▶ **ASSIGNMENT**
The result should be the lines from the one holding "Biochemist: Would V" to the end of the records below, repeated exactly. No pictures.

▶ **RECORDS PROVIDED**
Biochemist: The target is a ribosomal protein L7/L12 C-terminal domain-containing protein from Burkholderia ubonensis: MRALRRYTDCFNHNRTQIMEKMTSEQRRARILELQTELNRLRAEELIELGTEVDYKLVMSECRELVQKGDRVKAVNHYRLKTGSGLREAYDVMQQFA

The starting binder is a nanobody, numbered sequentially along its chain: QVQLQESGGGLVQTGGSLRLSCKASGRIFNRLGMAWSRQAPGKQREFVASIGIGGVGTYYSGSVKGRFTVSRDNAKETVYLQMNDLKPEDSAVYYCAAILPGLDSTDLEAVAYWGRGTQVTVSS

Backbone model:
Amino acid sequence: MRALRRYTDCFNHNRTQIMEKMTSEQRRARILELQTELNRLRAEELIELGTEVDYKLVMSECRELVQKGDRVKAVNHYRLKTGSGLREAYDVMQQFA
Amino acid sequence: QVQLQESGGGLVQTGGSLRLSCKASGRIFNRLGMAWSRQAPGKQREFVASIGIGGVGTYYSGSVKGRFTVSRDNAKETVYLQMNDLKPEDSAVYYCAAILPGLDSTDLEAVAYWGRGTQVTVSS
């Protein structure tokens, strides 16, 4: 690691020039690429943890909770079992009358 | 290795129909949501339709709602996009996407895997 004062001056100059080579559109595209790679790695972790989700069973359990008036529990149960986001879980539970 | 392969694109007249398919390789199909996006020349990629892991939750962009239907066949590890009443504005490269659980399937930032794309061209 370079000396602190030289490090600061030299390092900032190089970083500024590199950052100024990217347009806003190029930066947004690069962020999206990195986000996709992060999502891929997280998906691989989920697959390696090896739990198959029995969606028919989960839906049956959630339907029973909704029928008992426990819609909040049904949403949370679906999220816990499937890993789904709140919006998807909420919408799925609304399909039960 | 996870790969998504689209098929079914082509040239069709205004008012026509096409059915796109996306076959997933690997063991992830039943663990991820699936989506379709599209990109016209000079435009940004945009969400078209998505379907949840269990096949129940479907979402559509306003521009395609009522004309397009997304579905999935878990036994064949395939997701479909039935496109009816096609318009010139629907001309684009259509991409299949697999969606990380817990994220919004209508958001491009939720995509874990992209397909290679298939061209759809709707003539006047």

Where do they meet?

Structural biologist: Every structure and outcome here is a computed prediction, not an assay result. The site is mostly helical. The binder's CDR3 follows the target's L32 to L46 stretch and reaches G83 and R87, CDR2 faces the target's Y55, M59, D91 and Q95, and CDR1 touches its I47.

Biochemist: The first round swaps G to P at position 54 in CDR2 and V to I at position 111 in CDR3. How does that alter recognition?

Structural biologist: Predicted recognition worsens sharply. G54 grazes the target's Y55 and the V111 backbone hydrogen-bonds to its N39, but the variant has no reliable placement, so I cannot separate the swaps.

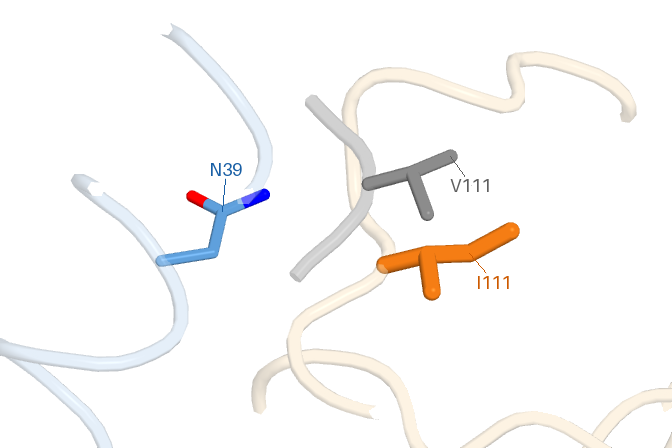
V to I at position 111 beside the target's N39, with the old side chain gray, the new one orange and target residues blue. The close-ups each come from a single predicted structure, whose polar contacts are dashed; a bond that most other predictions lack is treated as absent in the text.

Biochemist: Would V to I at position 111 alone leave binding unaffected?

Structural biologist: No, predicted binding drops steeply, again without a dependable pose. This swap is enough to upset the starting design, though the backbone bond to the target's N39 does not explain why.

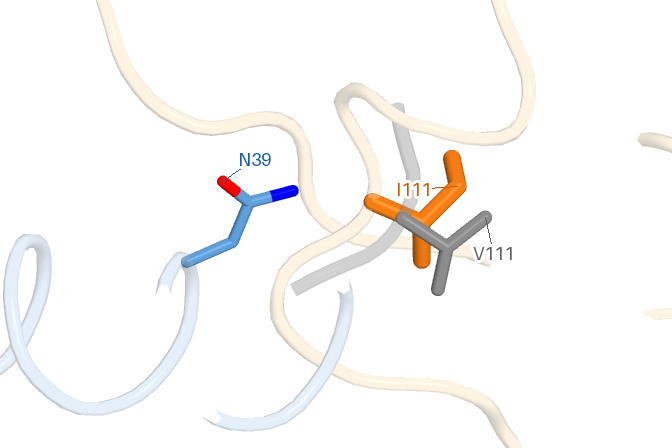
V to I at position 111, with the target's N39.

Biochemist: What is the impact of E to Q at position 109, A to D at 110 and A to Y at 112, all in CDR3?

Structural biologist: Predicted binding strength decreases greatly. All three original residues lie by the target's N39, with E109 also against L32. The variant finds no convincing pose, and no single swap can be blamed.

▶ **RESPONSE**
Biochemist: Would V to I at position 111 alone leave binding unaffected?

Structural biologist: No, predicted binding drops steeply, again without a dependable pose. This swap is enough to upset the starting design, though the backbone bond to the target's N39 does not explain why.

V to I at position 111, with the target's N39.

Biochemist: What is the impact of E to Q at position 109, A to D at 110 and A to Y at 112, all in CDR3?

Structural biologist: Predicted binding strength decreases greatly. All three original residues lie by the target's N39, with E109 also against L32. The variant finds no convincing pose, and no single swap can be blamed.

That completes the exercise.